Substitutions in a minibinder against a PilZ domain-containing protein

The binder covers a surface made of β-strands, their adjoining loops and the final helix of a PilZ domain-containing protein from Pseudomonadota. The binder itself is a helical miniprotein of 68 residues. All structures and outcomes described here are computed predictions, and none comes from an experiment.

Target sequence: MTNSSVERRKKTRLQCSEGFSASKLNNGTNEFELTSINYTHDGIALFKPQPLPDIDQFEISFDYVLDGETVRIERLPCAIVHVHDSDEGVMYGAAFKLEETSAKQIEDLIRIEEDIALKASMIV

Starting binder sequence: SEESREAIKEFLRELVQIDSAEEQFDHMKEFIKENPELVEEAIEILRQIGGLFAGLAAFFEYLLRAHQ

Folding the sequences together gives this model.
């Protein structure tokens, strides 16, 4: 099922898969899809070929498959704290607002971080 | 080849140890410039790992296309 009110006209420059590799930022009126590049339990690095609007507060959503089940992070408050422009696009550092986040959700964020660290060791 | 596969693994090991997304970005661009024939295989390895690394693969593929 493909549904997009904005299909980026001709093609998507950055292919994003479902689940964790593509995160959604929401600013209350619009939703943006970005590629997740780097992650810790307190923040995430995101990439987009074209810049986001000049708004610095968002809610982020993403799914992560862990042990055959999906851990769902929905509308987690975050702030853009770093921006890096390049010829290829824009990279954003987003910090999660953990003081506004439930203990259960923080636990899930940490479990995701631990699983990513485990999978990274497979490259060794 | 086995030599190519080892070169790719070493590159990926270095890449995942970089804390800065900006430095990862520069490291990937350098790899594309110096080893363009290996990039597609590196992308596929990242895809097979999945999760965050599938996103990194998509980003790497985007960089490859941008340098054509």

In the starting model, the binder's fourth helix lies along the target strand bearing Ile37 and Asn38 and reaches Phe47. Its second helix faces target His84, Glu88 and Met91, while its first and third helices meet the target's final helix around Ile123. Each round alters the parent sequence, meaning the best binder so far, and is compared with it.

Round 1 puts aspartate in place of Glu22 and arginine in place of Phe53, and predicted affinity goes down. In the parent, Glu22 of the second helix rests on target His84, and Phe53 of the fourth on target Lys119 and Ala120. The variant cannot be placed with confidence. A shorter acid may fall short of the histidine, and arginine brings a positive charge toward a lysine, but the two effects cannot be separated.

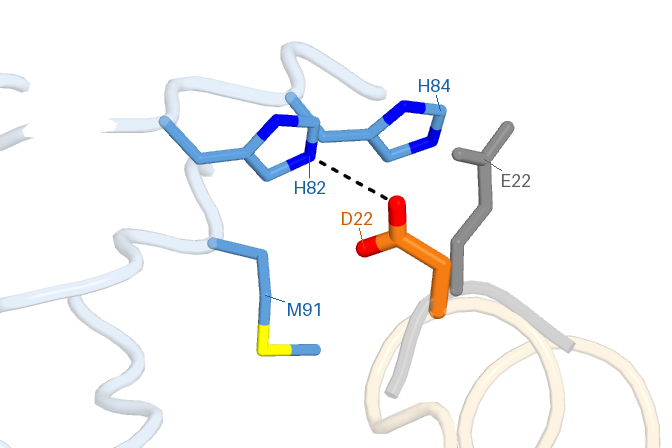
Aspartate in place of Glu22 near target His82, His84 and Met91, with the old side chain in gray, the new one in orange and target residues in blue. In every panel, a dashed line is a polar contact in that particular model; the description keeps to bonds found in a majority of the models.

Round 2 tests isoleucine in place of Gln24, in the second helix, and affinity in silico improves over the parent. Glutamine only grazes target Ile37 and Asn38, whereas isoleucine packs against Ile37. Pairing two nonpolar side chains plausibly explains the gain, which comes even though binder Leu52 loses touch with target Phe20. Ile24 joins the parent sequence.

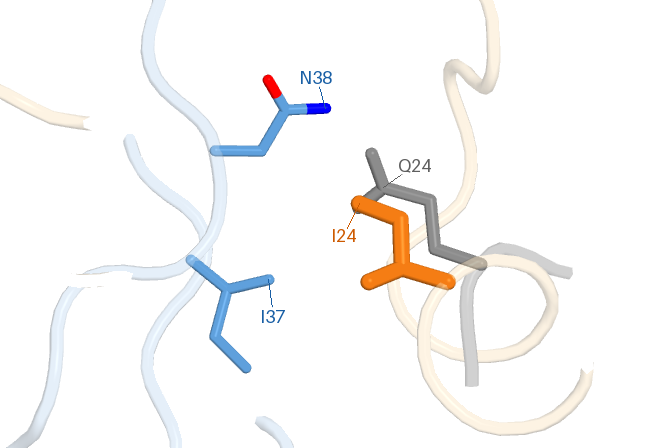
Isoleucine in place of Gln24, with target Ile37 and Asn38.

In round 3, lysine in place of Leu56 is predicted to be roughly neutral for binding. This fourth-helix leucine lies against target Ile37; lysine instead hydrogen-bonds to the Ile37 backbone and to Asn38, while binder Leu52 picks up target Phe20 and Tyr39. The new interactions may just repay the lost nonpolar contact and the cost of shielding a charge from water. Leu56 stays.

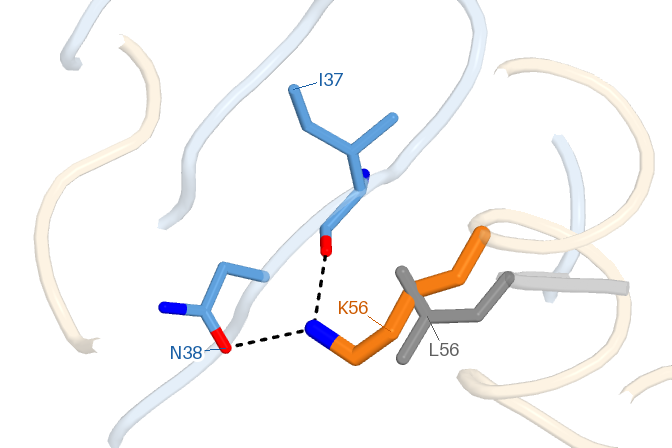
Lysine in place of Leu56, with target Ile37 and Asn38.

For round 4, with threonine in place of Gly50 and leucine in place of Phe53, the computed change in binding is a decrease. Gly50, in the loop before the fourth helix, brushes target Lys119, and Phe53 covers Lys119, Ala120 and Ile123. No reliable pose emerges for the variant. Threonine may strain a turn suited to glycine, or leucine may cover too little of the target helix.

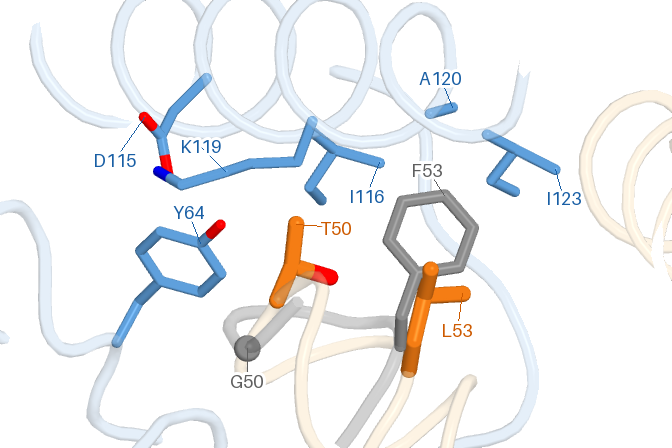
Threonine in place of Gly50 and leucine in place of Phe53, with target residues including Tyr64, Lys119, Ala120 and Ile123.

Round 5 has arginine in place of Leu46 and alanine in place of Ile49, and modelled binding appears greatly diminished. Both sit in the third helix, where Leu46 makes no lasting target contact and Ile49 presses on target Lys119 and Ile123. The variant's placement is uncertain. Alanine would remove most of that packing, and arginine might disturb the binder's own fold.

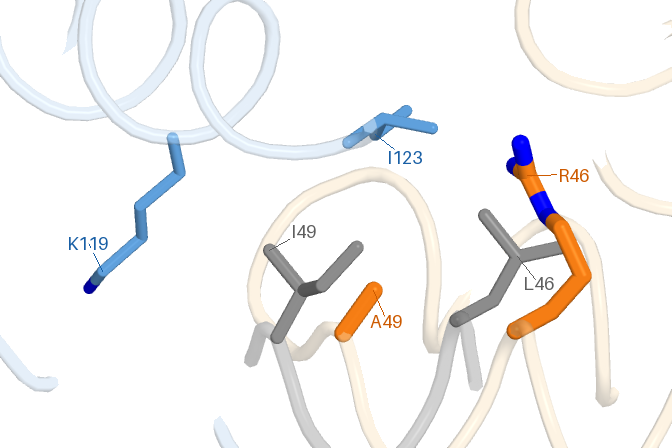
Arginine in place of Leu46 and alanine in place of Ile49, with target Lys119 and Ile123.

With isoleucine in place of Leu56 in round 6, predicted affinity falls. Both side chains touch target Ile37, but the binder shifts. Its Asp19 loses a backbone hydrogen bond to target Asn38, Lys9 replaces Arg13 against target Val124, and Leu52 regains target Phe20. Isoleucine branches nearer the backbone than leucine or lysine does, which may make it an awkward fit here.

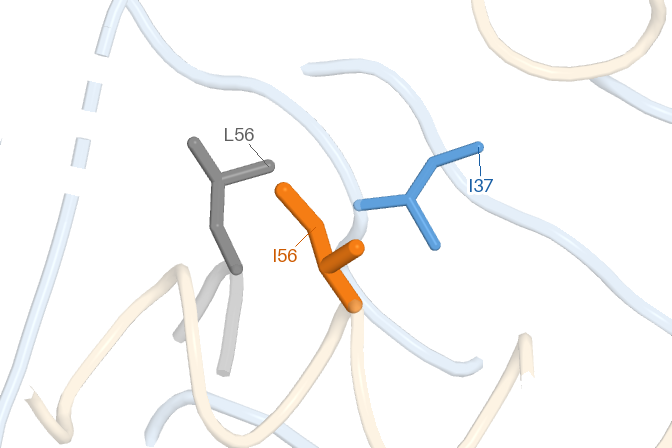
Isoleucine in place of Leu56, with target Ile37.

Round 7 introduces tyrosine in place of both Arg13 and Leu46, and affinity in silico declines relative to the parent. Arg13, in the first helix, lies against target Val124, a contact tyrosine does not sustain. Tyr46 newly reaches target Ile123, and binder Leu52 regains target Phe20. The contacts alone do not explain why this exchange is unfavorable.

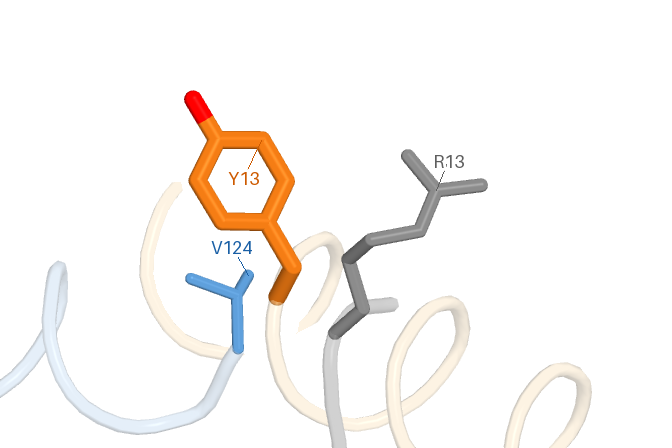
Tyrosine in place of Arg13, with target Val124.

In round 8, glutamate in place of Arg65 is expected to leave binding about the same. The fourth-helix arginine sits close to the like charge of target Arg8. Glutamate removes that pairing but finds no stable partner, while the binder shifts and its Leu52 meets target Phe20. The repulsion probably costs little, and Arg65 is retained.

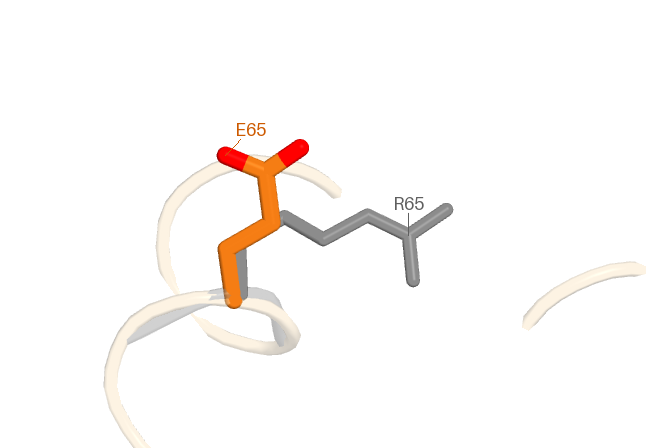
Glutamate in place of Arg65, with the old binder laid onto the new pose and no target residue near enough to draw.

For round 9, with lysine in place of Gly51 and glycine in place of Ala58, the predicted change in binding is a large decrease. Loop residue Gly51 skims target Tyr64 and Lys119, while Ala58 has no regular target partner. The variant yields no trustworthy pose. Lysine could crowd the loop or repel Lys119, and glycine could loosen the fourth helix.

● **Task details**: All lines of the material that contain the word "backbone" should be listed.

● **Written response**:
In round 3, lysine in place of Leu56 is predicted to be roughly neutral for binding. This fourth-helix leucine lies against target Ile37; lysine instead hydrogen-bonds to the Ile37 backbone and to Asn38, while binder Leu52 picks up target Phe20 and Tyr39. The new interactions may just repay the lost nonpolar contact and the cost of shielding a charge from water. Leu56 stays.
With isoleucine in place of Leu56 in round 6, predicted affinity falls. Both side chains touch target Ile37, but the binder shifts. Its Asp19 loses a backbone hydrogen bond to target Asn38, Lys9 replaces Arg13 against target Val124, and Leu52 regains target Phe20. Isoleucine branches nearer the backbone than leucine or lysine does, which may make it an awkward fit here.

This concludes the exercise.